:: Work request ::
Below are lines of data. Give the number of them that contain the string "complex", and nothing else.

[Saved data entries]
- - - - -
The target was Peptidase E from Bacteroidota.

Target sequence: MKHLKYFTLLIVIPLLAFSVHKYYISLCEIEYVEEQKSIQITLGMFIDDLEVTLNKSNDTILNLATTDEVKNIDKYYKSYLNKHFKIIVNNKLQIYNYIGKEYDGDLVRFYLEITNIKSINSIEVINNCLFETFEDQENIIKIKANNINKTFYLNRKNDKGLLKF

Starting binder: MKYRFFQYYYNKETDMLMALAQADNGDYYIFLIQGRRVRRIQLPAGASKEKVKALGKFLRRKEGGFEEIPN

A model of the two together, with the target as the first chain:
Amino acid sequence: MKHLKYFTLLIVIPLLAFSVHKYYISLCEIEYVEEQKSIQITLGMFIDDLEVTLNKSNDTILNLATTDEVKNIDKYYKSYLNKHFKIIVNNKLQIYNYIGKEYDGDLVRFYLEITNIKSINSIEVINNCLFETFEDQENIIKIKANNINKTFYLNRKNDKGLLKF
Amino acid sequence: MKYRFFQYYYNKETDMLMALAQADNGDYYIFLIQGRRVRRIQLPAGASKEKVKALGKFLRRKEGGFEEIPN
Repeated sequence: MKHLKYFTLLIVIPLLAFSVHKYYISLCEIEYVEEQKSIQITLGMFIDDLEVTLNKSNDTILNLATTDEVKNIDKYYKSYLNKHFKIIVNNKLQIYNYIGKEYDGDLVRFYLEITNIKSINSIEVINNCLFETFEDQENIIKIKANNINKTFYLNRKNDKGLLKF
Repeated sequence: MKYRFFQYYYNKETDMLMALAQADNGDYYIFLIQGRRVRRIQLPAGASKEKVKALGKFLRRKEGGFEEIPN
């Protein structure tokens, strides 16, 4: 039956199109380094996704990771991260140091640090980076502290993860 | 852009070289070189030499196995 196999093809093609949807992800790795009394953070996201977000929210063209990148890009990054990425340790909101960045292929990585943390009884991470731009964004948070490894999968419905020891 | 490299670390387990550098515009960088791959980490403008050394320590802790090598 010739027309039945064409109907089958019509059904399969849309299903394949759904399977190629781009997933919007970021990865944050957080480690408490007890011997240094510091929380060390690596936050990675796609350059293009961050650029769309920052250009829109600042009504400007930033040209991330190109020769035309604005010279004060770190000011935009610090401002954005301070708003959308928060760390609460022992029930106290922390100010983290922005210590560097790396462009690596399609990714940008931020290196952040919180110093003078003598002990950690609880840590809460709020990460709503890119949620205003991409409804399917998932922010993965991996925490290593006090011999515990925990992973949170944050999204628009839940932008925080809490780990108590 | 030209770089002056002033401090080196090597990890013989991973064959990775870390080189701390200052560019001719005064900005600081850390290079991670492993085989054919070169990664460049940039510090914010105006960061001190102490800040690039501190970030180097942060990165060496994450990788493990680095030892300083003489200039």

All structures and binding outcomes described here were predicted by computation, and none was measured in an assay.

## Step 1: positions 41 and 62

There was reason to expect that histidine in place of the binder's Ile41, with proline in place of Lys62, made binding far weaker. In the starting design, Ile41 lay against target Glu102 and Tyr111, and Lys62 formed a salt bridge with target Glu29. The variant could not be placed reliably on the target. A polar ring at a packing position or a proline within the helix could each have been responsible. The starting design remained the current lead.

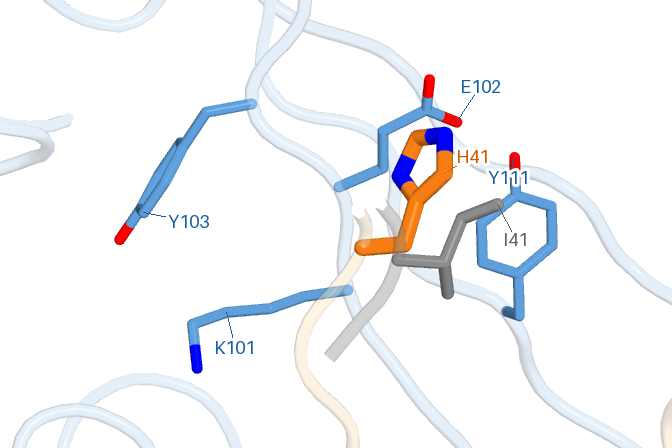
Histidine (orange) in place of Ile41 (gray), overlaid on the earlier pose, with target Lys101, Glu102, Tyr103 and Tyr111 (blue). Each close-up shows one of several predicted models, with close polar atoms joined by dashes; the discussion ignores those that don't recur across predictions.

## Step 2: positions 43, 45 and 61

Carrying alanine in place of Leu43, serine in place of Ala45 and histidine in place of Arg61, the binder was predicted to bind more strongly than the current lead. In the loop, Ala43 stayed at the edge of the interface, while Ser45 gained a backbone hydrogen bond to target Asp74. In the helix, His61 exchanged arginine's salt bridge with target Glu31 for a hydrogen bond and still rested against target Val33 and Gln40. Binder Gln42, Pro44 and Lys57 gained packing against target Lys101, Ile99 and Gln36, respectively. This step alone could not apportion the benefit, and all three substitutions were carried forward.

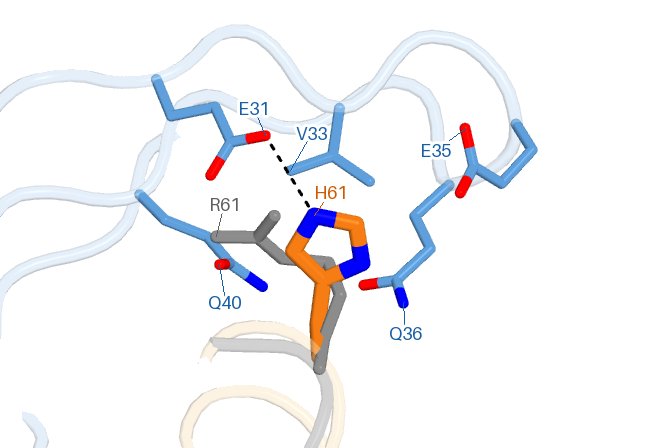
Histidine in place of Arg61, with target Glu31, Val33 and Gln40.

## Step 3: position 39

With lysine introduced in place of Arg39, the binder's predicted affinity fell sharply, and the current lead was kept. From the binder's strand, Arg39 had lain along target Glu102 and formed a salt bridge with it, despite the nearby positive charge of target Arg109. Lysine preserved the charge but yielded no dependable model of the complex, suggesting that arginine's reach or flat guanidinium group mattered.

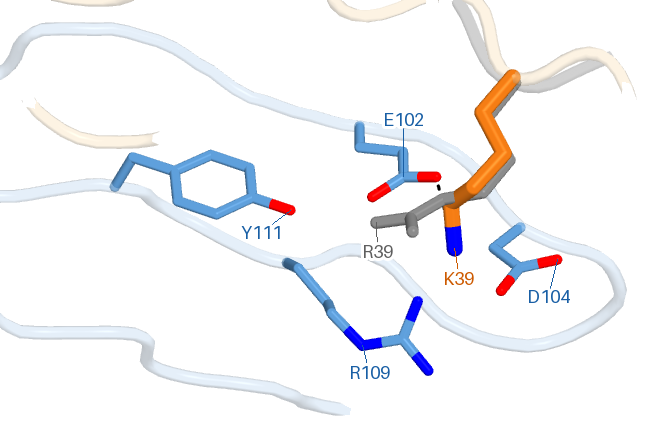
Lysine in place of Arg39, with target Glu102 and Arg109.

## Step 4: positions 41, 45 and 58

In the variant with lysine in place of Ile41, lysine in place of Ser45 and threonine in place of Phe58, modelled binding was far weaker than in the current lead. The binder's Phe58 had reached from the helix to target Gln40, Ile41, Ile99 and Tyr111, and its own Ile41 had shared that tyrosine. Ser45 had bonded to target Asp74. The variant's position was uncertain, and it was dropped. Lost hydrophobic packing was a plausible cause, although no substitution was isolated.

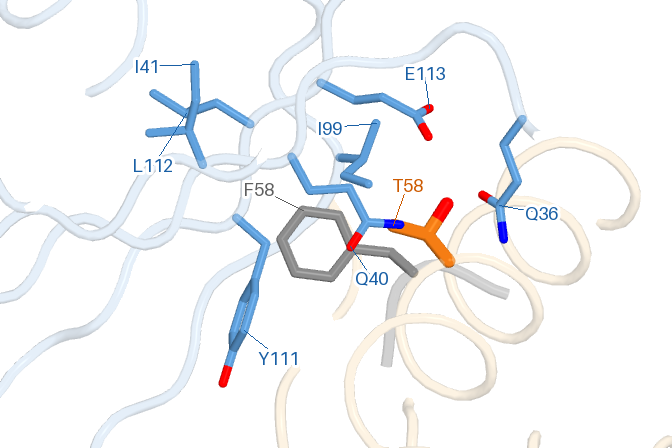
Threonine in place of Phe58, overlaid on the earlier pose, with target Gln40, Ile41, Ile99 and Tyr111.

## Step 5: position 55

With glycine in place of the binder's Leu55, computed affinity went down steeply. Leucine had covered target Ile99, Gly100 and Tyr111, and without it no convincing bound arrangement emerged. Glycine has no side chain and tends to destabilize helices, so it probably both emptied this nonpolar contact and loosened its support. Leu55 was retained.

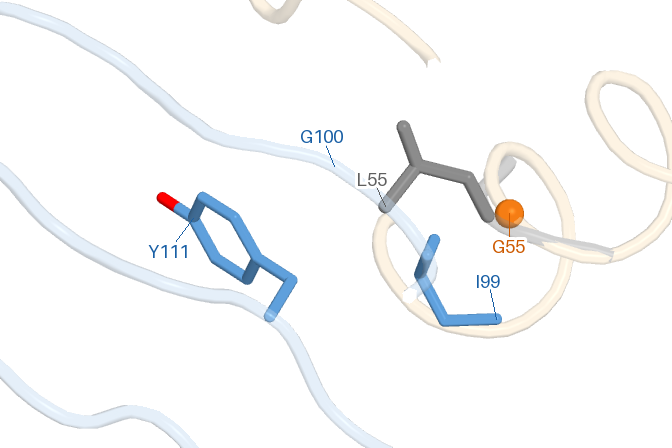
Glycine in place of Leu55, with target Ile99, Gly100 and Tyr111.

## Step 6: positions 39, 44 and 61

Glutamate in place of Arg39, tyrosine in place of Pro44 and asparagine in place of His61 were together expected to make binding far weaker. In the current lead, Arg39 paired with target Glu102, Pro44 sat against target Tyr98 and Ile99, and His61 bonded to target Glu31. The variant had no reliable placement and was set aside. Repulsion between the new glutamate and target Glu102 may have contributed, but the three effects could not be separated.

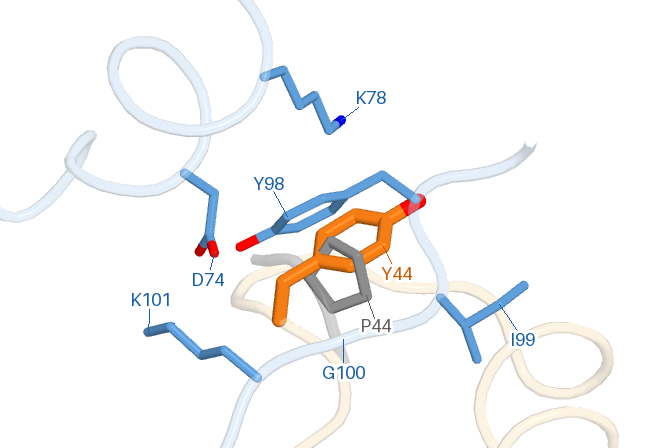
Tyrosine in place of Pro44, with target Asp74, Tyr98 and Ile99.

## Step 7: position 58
- - - - -
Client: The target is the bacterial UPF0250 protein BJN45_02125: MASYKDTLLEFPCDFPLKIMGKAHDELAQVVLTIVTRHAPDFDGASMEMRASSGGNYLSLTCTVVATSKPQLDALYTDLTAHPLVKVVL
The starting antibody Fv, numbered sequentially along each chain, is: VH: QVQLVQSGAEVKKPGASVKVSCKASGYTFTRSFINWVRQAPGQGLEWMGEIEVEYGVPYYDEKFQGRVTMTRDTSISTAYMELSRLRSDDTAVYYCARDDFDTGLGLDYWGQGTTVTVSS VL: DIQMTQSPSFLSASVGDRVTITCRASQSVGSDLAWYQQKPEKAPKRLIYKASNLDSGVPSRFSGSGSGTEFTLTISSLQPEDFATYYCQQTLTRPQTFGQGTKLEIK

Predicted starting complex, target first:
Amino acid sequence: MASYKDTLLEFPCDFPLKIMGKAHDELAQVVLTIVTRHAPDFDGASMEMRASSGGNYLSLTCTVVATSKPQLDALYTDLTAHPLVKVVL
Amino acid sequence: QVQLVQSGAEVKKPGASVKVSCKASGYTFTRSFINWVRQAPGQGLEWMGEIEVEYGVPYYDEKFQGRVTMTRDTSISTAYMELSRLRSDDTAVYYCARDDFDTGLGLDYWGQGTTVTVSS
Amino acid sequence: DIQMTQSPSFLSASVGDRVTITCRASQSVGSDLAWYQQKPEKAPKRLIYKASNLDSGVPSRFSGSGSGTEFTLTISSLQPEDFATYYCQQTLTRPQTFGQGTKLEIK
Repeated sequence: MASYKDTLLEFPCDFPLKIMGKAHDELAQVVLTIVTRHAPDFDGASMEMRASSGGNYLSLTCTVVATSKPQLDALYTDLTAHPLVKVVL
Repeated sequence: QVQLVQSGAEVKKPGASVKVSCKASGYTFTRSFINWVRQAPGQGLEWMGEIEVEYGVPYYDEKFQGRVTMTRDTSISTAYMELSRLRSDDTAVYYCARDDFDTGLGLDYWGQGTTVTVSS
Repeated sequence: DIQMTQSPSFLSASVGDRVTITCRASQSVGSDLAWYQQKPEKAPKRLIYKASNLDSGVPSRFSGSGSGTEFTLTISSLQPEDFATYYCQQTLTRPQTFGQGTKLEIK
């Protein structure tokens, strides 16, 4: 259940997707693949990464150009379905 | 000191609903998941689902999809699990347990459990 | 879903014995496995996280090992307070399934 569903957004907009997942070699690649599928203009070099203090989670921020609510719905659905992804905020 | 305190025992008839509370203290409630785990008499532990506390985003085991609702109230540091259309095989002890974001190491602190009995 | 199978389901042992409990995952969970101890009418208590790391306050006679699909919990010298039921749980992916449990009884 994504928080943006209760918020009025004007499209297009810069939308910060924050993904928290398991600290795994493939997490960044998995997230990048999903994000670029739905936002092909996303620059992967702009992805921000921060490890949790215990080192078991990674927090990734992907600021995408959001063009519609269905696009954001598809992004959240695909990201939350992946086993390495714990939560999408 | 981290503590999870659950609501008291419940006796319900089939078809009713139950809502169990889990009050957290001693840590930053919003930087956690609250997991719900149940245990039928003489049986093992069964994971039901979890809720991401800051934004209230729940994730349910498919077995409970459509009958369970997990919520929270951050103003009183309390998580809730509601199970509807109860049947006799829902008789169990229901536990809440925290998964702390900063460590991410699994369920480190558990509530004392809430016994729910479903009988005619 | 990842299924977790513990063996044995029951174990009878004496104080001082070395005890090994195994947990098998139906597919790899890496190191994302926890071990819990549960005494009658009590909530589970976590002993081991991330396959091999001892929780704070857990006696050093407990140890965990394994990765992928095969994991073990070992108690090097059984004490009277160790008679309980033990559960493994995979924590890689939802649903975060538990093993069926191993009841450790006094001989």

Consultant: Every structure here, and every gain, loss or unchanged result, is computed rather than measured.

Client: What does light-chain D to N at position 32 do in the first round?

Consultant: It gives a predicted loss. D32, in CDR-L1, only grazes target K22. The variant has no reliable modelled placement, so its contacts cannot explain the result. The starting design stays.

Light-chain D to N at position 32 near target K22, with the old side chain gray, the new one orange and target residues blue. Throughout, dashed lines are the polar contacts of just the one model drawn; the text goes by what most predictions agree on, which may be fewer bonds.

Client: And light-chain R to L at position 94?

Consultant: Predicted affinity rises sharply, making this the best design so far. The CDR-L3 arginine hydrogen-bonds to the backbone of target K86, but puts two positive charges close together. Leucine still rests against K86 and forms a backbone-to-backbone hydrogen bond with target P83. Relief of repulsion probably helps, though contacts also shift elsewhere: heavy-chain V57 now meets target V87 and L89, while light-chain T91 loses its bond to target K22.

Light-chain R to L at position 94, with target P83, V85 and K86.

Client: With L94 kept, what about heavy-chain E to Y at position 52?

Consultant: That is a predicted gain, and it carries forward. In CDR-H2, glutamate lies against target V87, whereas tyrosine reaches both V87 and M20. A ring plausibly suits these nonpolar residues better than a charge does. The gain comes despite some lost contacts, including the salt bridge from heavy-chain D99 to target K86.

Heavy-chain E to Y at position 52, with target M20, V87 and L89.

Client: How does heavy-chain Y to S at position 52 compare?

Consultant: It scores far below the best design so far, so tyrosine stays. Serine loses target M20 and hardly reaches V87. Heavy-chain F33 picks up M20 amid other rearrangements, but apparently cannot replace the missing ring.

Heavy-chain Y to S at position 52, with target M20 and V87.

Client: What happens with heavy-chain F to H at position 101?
- - - - -
:: Task solution ::
2